RAW DATA ▸

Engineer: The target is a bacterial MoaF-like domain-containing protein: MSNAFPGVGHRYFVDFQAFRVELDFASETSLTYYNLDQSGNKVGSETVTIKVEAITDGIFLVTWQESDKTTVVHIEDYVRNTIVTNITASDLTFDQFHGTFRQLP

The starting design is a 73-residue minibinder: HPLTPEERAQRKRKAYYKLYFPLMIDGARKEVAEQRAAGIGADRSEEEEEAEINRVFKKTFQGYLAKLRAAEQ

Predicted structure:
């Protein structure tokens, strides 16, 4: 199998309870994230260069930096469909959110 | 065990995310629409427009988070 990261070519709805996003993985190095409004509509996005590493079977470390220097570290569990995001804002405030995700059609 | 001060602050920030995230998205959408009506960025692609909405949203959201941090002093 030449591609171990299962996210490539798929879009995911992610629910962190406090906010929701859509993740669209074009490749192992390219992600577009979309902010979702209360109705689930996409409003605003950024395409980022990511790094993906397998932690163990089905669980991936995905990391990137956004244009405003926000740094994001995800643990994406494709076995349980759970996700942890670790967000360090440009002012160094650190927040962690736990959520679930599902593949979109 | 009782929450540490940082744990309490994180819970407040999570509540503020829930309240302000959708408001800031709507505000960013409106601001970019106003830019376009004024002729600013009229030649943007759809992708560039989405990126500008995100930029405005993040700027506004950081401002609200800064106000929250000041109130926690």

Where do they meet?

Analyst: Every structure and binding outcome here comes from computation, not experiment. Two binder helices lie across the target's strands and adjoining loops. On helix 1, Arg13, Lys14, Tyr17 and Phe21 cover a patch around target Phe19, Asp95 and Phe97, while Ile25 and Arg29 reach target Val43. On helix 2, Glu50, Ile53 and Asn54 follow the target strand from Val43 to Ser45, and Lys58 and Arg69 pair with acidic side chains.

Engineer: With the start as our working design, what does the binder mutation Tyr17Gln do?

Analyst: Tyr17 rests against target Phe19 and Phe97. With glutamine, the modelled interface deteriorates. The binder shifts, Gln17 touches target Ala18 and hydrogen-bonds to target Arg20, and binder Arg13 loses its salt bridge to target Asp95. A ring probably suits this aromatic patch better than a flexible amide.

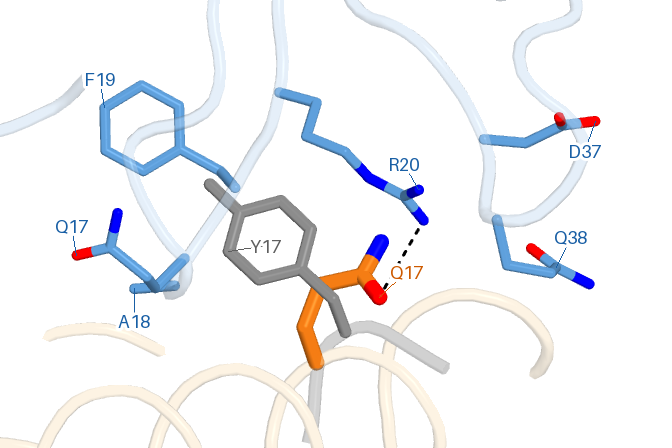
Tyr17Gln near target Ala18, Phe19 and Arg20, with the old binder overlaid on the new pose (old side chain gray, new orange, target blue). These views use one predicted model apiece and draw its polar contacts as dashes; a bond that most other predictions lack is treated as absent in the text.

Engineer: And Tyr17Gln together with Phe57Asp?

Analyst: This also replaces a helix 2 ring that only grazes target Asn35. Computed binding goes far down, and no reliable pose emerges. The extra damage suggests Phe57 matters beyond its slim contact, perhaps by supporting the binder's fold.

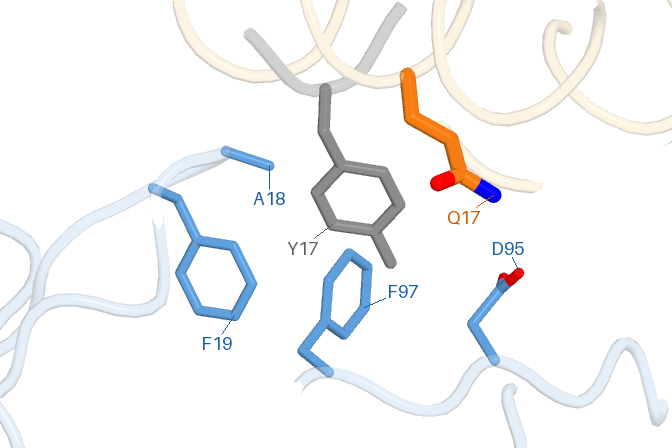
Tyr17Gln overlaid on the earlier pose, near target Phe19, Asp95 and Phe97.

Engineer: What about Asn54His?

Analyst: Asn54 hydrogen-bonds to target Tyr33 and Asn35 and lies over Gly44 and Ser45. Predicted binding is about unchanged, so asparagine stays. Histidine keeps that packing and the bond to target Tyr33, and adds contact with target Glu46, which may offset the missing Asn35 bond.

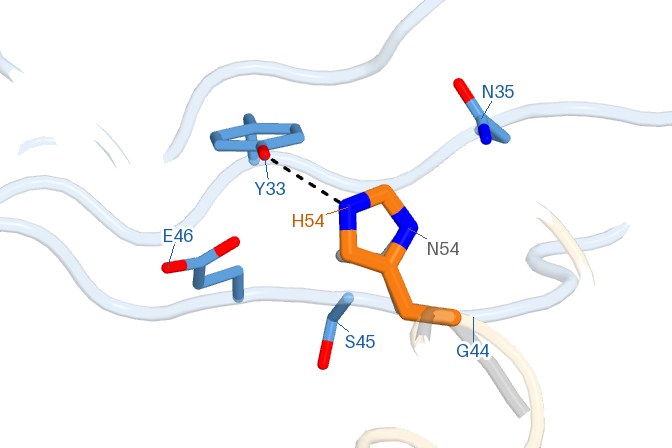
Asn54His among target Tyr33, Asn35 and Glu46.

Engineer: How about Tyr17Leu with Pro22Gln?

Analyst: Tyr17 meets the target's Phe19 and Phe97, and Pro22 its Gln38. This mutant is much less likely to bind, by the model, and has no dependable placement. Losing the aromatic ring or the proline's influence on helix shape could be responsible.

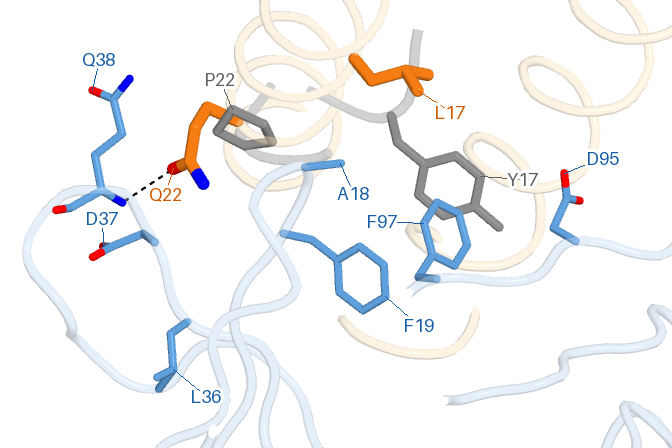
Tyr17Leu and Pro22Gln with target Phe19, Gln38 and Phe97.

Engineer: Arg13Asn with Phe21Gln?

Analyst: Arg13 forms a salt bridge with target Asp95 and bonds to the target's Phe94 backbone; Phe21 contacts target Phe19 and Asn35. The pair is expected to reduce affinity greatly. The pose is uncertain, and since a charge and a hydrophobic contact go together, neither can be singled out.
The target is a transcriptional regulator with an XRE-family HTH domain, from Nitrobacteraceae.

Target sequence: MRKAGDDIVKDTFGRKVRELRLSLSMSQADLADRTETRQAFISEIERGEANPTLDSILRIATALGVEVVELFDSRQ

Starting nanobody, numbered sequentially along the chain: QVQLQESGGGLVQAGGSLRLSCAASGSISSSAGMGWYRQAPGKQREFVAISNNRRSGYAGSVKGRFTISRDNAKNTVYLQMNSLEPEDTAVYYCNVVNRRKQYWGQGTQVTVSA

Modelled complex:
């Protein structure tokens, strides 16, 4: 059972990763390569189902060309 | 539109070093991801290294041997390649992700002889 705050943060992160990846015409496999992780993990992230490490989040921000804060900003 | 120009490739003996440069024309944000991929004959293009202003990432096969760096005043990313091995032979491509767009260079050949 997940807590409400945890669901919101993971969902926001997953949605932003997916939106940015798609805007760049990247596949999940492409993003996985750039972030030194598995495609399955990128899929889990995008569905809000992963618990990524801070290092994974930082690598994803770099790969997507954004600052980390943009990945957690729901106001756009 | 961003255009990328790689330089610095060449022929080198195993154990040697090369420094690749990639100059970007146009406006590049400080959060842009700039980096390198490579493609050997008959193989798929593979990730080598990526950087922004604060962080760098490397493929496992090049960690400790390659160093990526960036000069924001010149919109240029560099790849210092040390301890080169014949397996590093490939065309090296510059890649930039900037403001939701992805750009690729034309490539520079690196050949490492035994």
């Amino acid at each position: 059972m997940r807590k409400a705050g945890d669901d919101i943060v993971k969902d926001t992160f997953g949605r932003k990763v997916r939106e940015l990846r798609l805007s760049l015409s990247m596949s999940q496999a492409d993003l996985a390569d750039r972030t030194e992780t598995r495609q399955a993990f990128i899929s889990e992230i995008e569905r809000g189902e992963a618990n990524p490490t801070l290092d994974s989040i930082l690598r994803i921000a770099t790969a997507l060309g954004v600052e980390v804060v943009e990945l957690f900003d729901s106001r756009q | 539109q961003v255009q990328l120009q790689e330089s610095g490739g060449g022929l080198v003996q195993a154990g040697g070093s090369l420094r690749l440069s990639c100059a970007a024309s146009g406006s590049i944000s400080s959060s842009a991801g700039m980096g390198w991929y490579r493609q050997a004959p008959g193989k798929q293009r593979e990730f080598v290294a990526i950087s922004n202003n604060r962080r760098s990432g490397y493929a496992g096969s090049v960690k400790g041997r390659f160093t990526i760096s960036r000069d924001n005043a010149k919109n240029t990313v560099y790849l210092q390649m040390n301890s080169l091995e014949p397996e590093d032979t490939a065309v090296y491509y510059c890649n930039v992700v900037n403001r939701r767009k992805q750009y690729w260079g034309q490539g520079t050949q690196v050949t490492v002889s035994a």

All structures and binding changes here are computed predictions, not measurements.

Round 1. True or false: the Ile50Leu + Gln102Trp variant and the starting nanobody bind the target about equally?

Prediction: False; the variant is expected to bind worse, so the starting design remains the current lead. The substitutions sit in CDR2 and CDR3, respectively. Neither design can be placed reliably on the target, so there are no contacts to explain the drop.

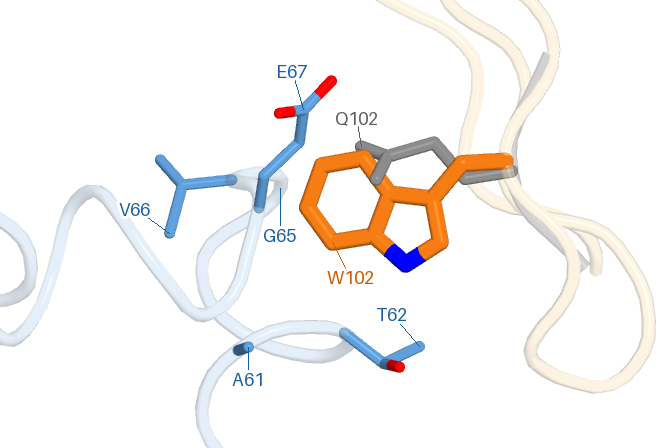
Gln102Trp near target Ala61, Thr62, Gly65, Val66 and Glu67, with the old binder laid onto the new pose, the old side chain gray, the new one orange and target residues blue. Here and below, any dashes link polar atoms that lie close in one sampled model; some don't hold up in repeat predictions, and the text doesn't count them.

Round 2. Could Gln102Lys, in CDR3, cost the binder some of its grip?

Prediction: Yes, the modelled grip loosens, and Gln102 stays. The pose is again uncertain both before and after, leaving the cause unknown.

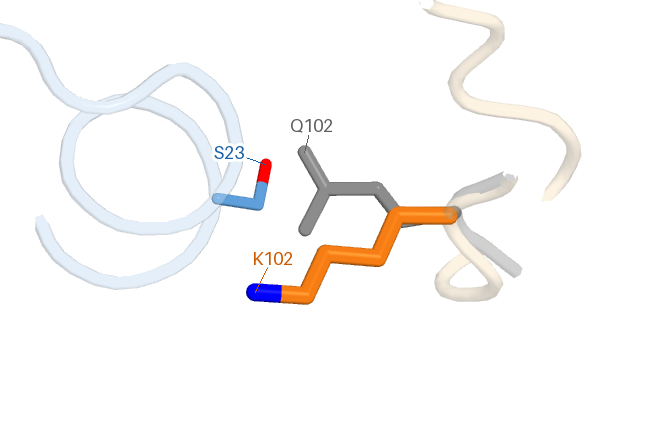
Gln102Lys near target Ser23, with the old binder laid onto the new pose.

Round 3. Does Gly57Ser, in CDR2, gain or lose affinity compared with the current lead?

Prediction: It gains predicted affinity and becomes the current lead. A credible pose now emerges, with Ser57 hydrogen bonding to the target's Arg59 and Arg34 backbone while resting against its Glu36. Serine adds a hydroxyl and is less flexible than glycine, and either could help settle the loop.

TASK DETAILS ▸ Find the string "gray" in the listing and return every line that holds it.

EXERCISE OUTPUT ▸
Tyr17Gln near target Ala18, Phe19 and Arg20, with the old binder overlaid on the new pose (old side chain gray, new orange, target blue). These views use one predicted model apiece and draw its polar contacts as dashes; a bond that most other predictions lack is treated as absent in the text.
Gln102Trp near target Ala61, Thr62, Gly65, Val66 and Glu67, with the old binder laid onto the new pose, the old side chain gray, the new one orange and target residues blue. Here and below, any dashes link polar atoms that lie close in one sampled model; some don't hold up in repeat predictions, and the text doesn't count them.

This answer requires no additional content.